Anderson’s examples are also slightly problematic—South Americanists have not been kind to his explication of the Creole in their reviews. In my own area, India and the Middle East, many of his examples disintegrate too. For example, Anderson claims that language became fixed with the invention of the printing press. However, Arabic has been a stable language since the seventh century, Tamil since the third, and Sanskrit since the sixth century BCE. Undoubtedly, language is a major medium of culture, but one must ask if linguistic communities did not exist before the printing press and if so, did they not have any shared bond akin to nationalism?

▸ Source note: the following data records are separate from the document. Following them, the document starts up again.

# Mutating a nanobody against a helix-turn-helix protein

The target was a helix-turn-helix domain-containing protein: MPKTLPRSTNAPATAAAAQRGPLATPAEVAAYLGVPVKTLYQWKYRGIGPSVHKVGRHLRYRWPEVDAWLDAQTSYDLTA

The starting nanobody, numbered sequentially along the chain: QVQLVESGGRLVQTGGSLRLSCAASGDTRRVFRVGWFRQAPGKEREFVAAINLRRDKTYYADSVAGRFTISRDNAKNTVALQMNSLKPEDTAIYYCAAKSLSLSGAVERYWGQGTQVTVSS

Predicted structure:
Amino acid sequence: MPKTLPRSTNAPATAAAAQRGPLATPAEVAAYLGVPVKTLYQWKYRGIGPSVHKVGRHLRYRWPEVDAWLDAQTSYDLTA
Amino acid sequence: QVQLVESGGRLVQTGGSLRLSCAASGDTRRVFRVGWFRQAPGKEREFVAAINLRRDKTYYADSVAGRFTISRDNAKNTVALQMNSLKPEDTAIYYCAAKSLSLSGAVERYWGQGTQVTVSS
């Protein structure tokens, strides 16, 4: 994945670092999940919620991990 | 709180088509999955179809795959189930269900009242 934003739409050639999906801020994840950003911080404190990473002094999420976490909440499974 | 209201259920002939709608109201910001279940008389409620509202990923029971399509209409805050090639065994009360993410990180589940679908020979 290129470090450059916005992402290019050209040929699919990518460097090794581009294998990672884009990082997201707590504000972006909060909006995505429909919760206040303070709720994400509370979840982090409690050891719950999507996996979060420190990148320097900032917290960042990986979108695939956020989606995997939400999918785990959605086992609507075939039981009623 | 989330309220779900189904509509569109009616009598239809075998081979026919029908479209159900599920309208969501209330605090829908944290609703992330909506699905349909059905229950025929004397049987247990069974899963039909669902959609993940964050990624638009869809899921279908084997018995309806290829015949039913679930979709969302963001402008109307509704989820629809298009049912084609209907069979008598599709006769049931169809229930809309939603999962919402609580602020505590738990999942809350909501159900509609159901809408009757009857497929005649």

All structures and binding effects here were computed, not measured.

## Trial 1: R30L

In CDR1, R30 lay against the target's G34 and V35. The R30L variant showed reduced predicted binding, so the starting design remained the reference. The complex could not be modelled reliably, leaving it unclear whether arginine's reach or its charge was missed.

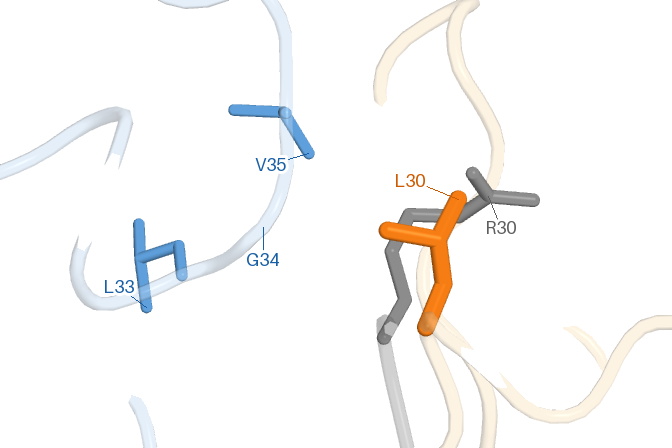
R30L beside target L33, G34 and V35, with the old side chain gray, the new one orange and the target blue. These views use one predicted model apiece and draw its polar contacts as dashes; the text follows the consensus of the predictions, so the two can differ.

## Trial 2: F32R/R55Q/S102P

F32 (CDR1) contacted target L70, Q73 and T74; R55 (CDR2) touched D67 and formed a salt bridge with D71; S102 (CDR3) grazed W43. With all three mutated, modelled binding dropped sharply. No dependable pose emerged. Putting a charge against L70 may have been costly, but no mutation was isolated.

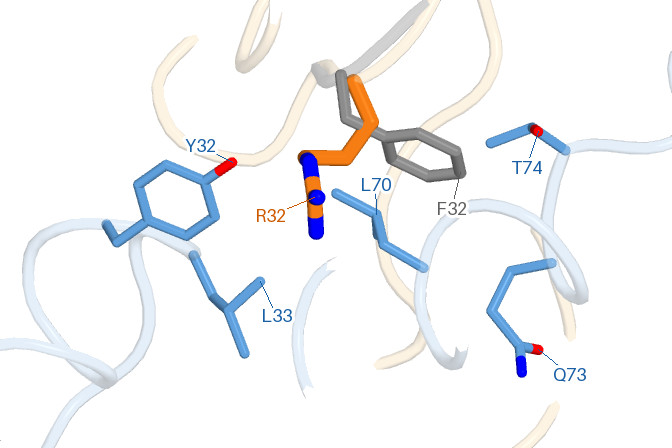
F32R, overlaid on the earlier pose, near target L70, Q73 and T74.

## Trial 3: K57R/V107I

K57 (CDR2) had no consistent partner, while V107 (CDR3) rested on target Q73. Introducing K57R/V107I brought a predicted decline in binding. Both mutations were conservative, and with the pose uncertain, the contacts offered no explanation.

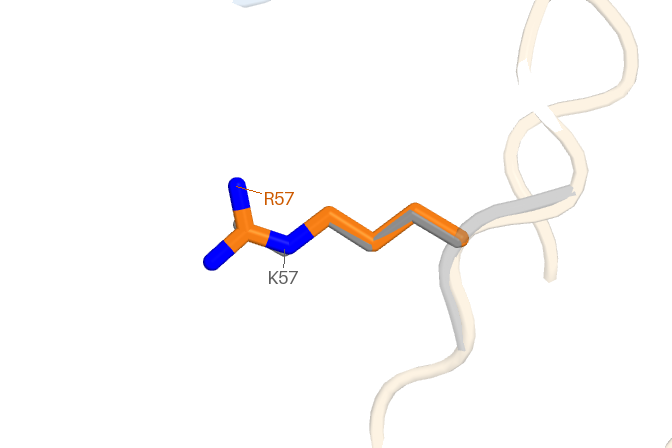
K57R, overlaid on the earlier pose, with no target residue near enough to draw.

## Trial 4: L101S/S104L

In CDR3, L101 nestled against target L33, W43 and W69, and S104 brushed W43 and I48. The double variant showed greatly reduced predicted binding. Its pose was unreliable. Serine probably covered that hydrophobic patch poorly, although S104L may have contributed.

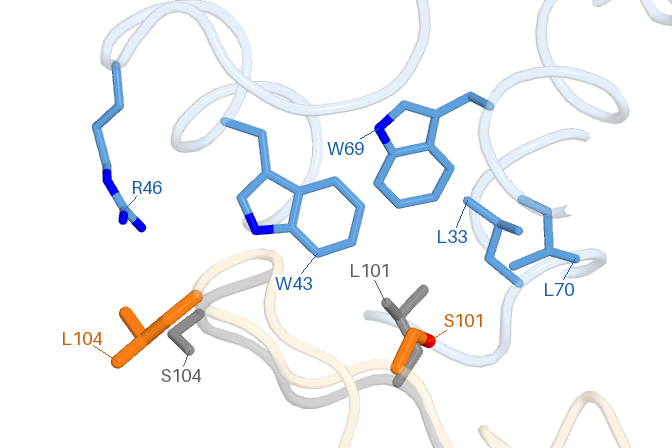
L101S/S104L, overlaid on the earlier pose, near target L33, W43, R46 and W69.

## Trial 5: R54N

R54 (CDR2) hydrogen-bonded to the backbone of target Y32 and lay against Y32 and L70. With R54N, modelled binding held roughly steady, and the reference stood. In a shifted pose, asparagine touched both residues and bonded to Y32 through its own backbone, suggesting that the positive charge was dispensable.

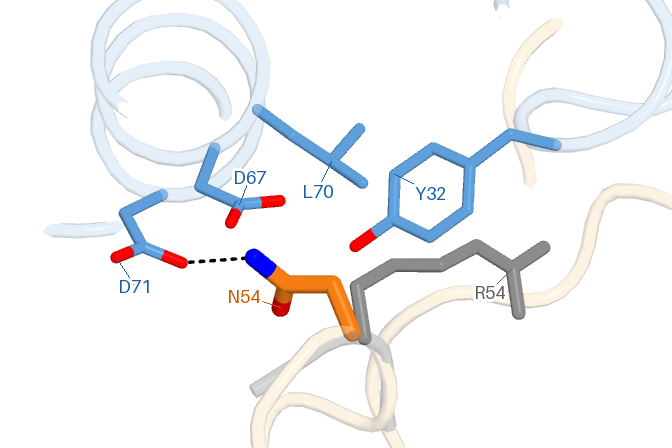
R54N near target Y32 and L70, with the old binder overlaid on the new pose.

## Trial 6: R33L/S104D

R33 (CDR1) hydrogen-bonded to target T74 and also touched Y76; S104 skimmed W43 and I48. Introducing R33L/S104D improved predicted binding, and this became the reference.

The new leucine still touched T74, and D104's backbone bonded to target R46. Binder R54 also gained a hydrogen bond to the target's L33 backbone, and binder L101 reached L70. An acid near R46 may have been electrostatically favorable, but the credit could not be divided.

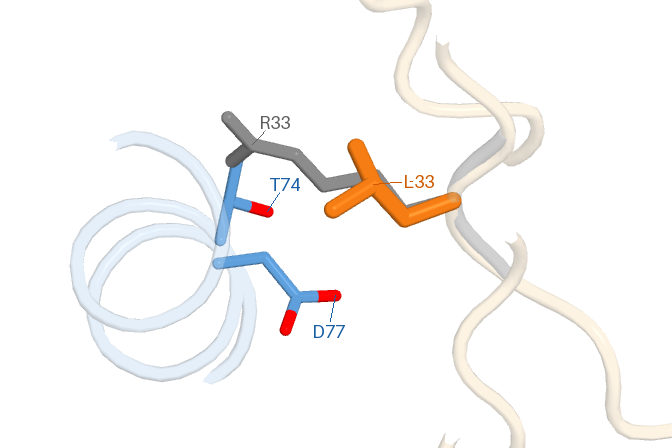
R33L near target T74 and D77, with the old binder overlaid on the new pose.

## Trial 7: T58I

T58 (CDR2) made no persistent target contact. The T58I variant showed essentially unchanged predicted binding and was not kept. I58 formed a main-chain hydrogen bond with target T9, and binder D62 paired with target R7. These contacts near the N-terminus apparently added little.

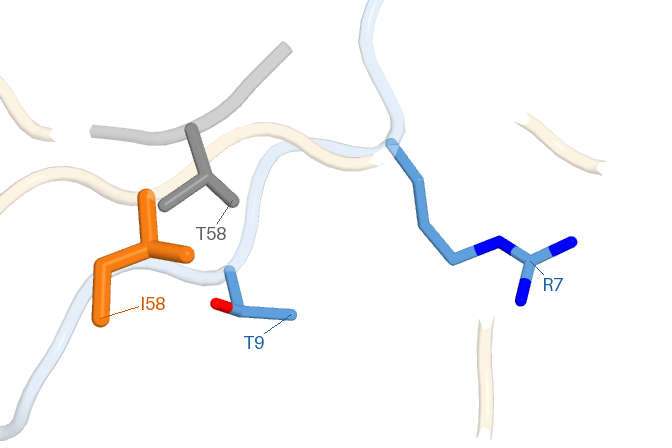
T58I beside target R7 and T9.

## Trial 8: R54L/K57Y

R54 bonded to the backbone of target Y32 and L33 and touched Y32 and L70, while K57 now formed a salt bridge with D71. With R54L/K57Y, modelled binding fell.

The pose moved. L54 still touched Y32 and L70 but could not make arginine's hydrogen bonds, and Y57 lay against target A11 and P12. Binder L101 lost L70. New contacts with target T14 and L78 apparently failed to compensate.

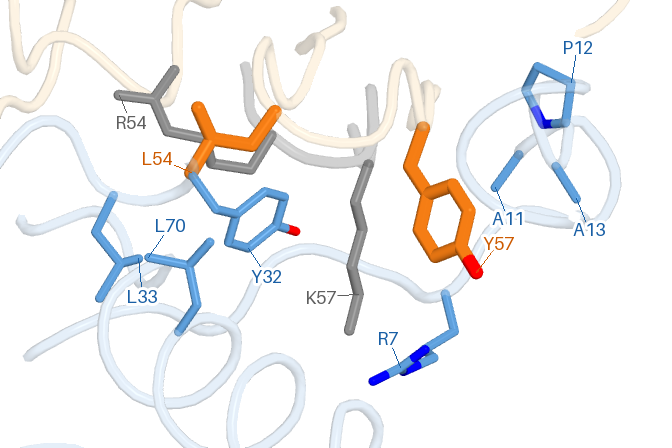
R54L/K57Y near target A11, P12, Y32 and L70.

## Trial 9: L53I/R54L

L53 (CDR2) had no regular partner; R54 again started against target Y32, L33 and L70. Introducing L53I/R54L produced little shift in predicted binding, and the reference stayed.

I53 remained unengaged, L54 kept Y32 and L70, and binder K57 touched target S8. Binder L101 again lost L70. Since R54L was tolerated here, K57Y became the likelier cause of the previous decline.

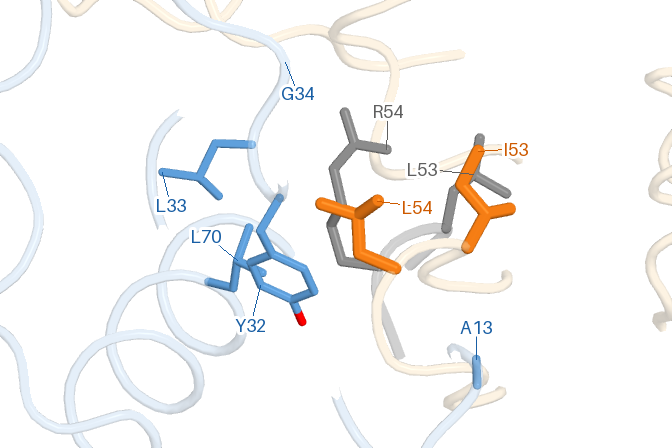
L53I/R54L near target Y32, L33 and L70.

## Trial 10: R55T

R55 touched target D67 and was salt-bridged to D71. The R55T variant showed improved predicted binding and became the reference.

Probably the greatest weakness of Imagined Communities is Anderson’s failure to take note of previous literature that runs contrary to his own. Many books have been written by classicists and medievalists about ancient Jewish nationalism, ancient Greek nationalism, or French nationalism during the Joan of Arc. Anderson merely defines nationalism to be modern without any justification for this term and then presents us with case studies to demonstrate his assumption. The claim that nationalism is older than two or three hundred years has not been sufficiently dismantled except with an arbitrary restructuring of the definition of what a nation is.

The unique selling point about Imagined Communities remains its title. For whether nationalism and nations are new or old, they are certainly imagined—only a rabid nationalist would argue for an inherent or intrinsic quality in a people.